Anyways, I walked into Le Shoppe, and the lights were turned off. The doors (there are two entrances--one on Old Campus and one on Elm Street) were both mysteriously open, but no one was manning the register, save a hastily written sign with "GOOD FRIDAY--CLOSED" scrawled on it. As I walked around looking for an employee to ring up my selections, other students began entering Durfee's. Eventually, there were about eight of us milling around the aisles, giving each other quizzical stares.
Moments like this--social situations that deviate from normalcy, like an excessively long line at the DMV or a black-out at work--can stimulate three different responses: genial bonding between strangers, awkward hostility/suspicion, or intellectual collaboration. At Yale, a breeding ground for sociopathic geniuses and toolish morons, one generally expects some sort of mixture of the latter two effects.
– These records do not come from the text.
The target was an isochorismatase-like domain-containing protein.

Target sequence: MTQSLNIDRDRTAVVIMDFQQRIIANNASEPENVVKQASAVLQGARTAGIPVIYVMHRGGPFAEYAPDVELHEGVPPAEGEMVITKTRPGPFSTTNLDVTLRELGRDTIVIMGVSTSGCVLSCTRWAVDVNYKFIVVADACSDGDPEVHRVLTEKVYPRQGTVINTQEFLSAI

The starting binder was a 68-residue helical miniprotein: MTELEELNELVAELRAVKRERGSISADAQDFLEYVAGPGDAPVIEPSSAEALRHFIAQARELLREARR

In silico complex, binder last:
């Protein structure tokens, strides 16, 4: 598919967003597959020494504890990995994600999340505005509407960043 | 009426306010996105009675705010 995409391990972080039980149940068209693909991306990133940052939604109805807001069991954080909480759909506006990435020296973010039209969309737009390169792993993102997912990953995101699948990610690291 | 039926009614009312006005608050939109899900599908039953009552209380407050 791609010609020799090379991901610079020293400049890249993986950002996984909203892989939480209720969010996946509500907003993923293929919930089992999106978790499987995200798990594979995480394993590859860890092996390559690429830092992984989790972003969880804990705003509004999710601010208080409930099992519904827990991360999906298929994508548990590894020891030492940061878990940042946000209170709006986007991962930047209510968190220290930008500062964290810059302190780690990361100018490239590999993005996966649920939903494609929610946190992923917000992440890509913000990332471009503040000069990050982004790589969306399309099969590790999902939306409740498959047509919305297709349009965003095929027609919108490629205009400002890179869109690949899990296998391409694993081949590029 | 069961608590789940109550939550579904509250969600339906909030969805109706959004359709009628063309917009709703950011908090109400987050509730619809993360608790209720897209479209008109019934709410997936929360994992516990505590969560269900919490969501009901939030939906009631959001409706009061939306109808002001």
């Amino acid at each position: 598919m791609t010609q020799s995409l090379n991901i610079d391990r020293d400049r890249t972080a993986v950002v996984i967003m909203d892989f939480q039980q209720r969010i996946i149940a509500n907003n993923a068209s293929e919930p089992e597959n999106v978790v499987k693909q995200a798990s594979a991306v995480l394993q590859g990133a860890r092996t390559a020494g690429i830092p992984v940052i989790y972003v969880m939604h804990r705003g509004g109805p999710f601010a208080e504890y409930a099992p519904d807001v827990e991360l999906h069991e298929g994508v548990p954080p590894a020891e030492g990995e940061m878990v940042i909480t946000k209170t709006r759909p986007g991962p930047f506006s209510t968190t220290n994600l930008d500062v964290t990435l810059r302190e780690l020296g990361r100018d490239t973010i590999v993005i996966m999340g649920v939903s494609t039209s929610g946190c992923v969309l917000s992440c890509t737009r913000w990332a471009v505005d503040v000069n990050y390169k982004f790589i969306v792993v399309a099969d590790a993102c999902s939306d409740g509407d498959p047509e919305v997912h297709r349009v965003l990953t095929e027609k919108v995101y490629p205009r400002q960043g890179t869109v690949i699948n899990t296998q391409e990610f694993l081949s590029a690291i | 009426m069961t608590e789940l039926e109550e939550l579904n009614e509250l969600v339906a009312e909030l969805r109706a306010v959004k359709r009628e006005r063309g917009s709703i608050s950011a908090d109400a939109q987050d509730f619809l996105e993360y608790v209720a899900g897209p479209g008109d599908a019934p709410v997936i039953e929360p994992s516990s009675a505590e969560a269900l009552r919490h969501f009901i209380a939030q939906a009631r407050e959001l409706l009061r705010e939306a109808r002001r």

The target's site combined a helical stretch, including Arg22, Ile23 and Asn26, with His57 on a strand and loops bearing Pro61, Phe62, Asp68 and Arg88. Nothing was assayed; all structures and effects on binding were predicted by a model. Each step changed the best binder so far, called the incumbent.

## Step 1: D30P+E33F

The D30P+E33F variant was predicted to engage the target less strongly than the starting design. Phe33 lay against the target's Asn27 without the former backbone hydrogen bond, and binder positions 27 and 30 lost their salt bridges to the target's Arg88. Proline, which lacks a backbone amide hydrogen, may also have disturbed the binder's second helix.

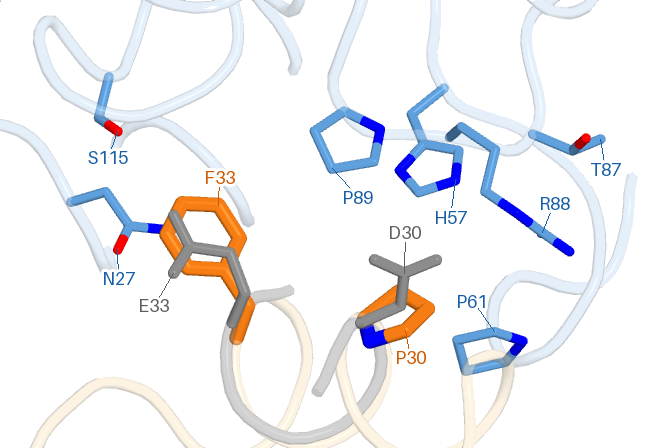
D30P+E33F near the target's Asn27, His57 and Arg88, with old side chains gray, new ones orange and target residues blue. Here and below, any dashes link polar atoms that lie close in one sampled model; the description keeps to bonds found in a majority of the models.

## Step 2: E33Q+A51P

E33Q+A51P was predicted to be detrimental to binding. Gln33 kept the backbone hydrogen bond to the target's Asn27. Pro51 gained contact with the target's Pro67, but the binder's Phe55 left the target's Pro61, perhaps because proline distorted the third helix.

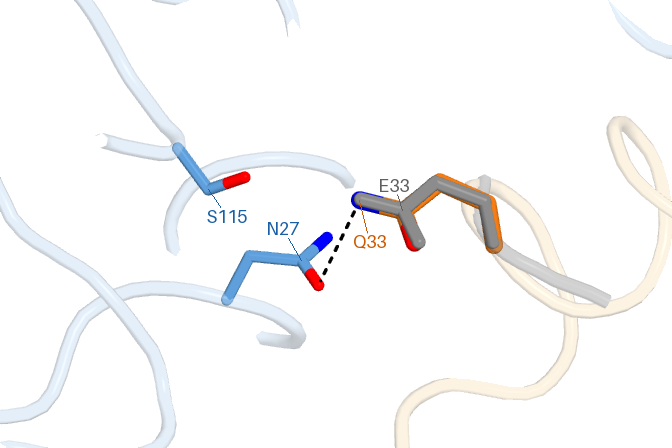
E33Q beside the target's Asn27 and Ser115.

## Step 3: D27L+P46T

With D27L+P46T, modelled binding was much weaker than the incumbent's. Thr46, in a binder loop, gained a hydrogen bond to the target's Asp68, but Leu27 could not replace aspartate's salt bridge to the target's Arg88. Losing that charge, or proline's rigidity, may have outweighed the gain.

A hypothetical for my readers: It's noon, you're hungry, and you're in an empty retail shoppe that's fully stocked with delicious wheat-thins and tantalizingly mild cracker barrel cheese. The other patrons are discussing whether or not the security cameras are on, and, let's face it, you're suddenly thinking like a kid who just won the Nickelodeon Super Toy Run sweepstakes--does one go straight to the expensive organic aisle? shoot for bulkier items?--as you listen to your peers. WHAT WOULD SHELLY KAGAN DO?